Saved entries
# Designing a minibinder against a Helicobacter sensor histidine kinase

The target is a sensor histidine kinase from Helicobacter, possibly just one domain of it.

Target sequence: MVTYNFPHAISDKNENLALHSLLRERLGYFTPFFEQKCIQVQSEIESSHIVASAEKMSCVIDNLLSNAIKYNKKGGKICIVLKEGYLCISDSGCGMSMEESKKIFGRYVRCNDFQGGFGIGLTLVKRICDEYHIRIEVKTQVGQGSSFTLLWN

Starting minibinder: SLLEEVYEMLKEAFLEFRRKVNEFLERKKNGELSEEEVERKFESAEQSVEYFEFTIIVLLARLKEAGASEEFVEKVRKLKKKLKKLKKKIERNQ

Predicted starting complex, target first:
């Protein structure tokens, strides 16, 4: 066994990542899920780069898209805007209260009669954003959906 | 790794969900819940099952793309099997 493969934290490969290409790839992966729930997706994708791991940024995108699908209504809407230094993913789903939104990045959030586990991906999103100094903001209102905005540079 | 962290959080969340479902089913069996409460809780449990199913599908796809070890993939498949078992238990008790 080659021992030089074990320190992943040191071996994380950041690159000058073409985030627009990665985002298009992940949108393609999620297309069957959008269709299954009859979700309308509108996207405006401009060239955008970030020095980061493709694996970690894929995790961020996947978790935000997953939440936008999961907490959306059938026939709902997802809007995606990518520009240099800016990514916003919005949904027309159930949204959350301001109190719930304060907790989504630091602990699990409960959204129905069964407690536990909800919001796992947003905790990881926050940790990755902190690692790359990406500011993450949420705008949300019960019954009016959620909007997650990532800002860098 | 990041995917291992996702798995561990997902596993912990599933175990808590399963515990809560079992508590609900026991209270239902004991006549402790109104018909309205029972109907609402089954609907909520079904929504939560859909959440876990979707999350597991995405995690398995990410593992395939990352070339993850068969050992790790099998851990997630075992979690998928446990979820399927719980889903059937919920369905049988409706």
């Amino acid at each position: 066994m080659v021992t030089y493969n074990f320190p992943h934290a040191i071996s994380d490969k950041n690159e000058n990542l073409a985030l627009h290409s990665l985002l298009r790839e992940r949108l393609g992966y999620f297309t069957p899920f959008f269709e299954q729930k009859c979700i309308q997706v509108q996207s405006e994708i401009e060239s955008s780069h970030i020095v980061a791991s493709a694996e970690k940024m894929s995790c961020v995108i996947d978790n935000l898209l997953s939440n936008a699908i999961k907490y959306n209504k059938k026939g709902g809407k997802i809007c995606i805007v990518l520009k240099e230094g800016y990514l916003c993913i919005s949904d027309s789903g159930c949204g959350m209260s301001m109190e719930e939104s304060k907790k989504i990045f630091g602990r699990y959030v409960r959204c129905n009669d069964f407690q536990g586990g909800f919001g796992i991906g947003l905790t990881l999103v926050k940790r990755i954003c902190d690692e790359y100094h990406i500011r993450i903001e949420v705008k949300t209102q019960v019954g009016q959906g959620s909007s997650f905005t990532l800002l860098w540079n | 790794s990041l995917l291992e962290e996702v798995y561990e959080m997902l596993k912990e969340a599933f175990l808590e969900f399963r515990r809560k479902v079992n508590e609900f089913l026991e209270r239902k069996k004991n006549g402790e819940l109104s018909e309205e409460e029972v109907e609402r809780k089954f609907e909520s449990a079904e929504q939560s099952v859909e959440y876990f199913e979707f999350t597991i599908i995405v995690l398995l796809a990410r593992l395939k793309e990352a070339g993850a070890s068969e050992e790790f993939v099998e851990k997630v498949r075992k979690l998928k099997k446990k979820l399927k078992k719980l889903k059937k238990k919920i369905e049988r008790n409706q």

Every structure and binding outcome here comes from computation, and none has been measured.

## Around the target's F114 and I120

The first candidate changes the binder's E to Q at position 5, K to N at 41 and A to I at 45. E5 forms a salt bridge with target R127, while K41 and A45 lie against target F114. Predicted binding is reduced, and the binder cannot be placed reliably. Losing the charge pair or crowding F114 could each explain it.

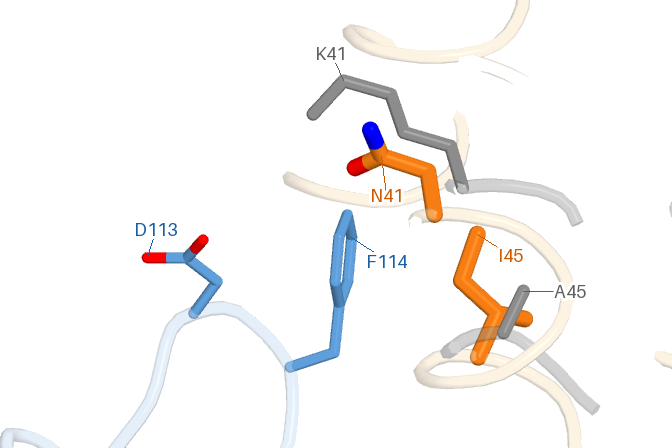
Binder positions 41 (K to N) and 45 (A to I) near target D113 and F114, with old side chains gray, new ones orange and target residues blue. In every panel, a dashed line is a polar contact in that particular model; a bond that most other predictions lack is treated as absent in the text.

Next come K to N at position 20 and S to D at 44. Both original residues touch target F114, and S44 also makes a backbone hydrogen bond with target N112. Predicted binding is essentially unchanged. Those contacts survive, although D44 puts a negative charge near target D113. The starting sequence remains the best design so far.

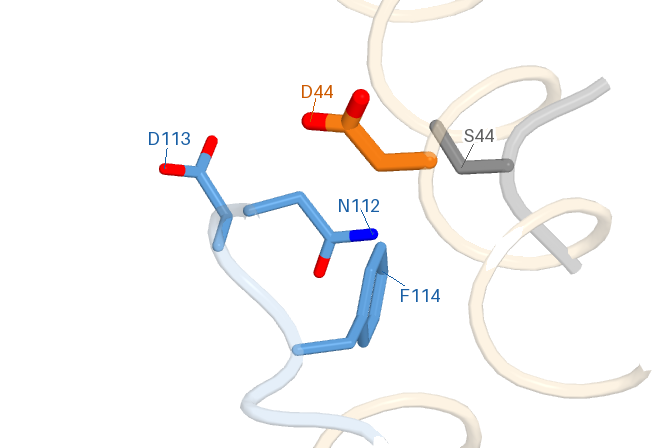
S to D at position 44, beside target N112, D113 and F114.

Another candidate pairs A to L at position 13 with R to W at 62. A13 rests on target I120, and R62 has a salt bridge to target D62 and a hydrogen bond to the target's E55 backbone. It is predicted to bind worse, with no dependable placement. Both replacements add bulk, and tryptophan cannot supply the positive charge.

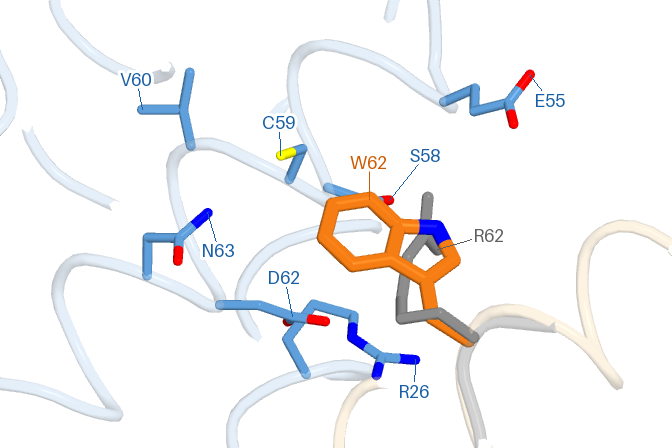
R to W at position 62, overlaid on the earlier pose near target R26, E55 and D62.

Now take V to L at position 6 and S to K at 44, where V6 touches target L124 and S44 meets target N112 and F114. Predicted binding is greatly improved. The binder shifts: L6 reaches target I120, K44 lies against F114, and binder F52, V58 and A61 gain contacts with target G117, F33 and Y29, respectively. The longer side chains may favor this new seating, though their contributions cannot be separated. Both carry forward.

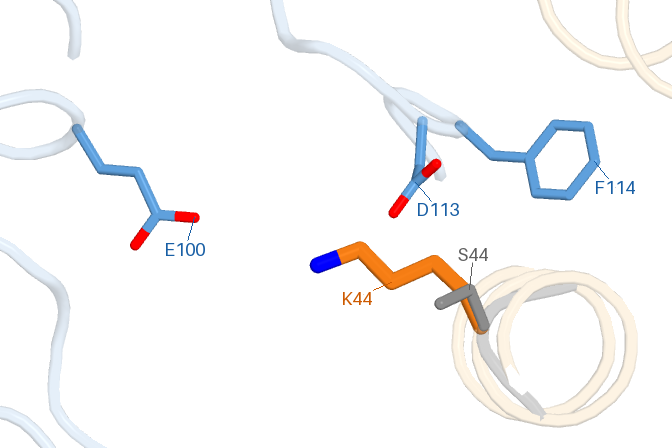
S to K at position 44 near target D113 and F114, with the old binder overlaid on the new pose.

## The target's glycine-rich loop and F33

◆ ACTION ITEM
Your copy should match every record exactly and contain no pictures.

◆ ANSWER FOR THIS EXERCISE
# Designing a minibinder against a Helicobacter sensor histidine kinase

The target is a sensor histidine kinase from Helicobacter, possibly just one domain of it.

Target sequence: MVTYNFPHAISDKNENLALHSLLRERLGYFTPFFEQKCIQVQSEIESSHIVASAEKMSCVIDNLLSNAIKYNKKGGKICIVLKEGYLCISDSGCGMSMEESKKIFGRYVRCNDFQGGFGIGLTLVKRICDEYHIRIEVKTQVGQGSSFTLLWN

Starting minibinder: SLLEEVYEMLKEAFLEFRRKVNEFLERKKNGELSEEEVERKFESAEQSVEYFEFTIIVLLARLKEAGASEEFVEKVRKLKKKLKKLKKKIERNQ

Predicted starting complex, target first:
């Protein structure tokens, strides 16, 4: 066994990542899920780069898209805007209260009669954003959906 | 790794969900819940099952793309099997 493969934290490969290409790839992966729930997706994708791991940024995108699908209504809407230094993913789903939104990045959030586990991906999103100094903001209102905005540079 | 962290959080969340479902089913069996409460809780449990199913599908796809070890993939498949078992238990008790 080659021992030089074990320190992943040191071996994380950041690159000058073409985030627009990665985002298009992940949108393609999620297309069957959008269709299954009859979700309308509108996207405006401009060239955008970030020095980061493709694996970690894929995790961020996947978790935000997953939440936008999961907490959306059938026939709902997802809007995606990518520009240099800016990514916003919005949904027309159930949204959350301001109190719930304060907790989504630091602990699990409960959204129905069964407690536990909800919001796992947003905790990881926050940790990755902190690692790359990406500011993450949420705008949300019960019954009016959620909007997650990532800002860098 | 990041995917291992996702798995561990997902596993912990599933175990808590399963515990809560079992508590609900026991209270239902004991006549402790109104018909309205029972109907609402089954609907909520079904929504939560859909959440876990979707999350597991995405995690398995990410593992395939990352070339993850068969050992790790099998851990997630075992979690998928446990979820399927719980889903059937919920369905049988409706």
């Amino acid at each position: 066994m080659v021992t030089y493969n074990f320190p992943h934290a040191i071996s994380d490969k950041n690159e000058n990542l073409a985030l627009h290409s990665l985002l298009r790839e992940r949108l393609g992966y999620f297309t069957p899920f959008f269709e299954q729930k009859c979700i309308q997706v509108q996207s405006e994708i401009e060239s955008s780069h970030i020095v980061a791991s493709a694996e970690k940024m894929s995790c961020v995108i996947d978790n935000l898209l997953s939440n936008a699908i999961k907490y959306n209504k059938k026939g709902g809407k997802i809007c995606i805007v990518l520009k240099e230094g800016y990514l916003c993913i919005s949904d027309s789903g159930c949204g959350m209260s301001m109190e719930e939104s304060k907790k989504i990045f630091g602990r699990y959030v409960r959204c129905n009669d069964f407690q536990g586990g909800f919001g796992i991906g947003l905790t990881l999103v926050k940790r990755i954003c902190d690692e790359y100094h990406i500011r993450i903001e949420v705008k949300t209102q019960v019954g009016q959906g959620s909007s997650f905005t990532l800002l860098w540079n | 790794s990041l995917l291992e962290e996702v798995y561990e959080m997902l596993k912990e969340a599933f175990l808590e969900f399963r515990r809560k479902v079992n508590e609900f089913l026991e209270r239902k069996k004991n006549g402790e819940l109104s018909e309205e409460e029972v109907e609402r809780k089954f609907e909520s449990a079904e929504q939560s099952v859909e959440y876990f199913e979707f999350t597991i599908i995405v995690l398995l796809a990410r593992l395939k793309e990352a070339g993850a070890s068969e050992e790790f993939v099998e851990k997630v498949r075992k979690l998928k099997k446990k979820l399927k078992k719980l889903k059937k238990k919920i369905e049988r008790n409706q």

Every structure and binding outcome here comes from computation, and none has been measured.

## Around the target's F114 and I120

The first candidate changes the binder's E to Q at position 5, K to N at 41 and A to I at 45. E5 forms a salt bridge with target R127, while K41 and A45 lie against target F114. Predicted binding is reduced, and the binder cannot be placed reliably. Losing the charge pair or crowding F114 could each explain it.

Binder positions 41 (K to N) and 45 (A to I) near target D113 and F114, with old side chains gray, new ones orange and target residues blue. In every panel, a dashed line is a polar contact in that particular model; a bond that most other predictions lack is treated as absent in the text.

Next come K to N at position 20 and S to D at 44. Both original residues touch target F114, and S44 also makes a backbone hydrogen bond with target N112. Predicted binding is essentially unchanged. Those contacts survive, although D44 puts a negative charge near target D113. The starting sequence remains the best design so far.

S to D at position 44, beside target N112, D113 and F114.

Another candidate pairs A to L at position 13 with R to W at 62. A13 rests on target I120, and R62 has a salt bridge to target D62 and a hydrogen bond to the target's E55 backbone. It is predicted to bind worse, with no dependable placement. Both replacements add bulk, and tryptophan cannot supply the positive charge.

R to W at position 62, overlaid on the earlier pose near target R26, E55 and D62.

Now take V to L at position 6 and S to K at 44, where V6 touches target L124 and S44 meets target N112 and F114. Predicted binding is greatly improved. The binder shifts: L6 reaches target I120, K44 lies against F114, and binder F52, V58 and A61 gain contacts with target G117, F33 and Y29, respectively. The longer side chains may favor this new seating, though their contributions cannot be separated. Both carry forward.

S to K at position 44 near target D113 and F114, with the old binder overlaid on the new pose.

## The target's glycine-rich loop and F33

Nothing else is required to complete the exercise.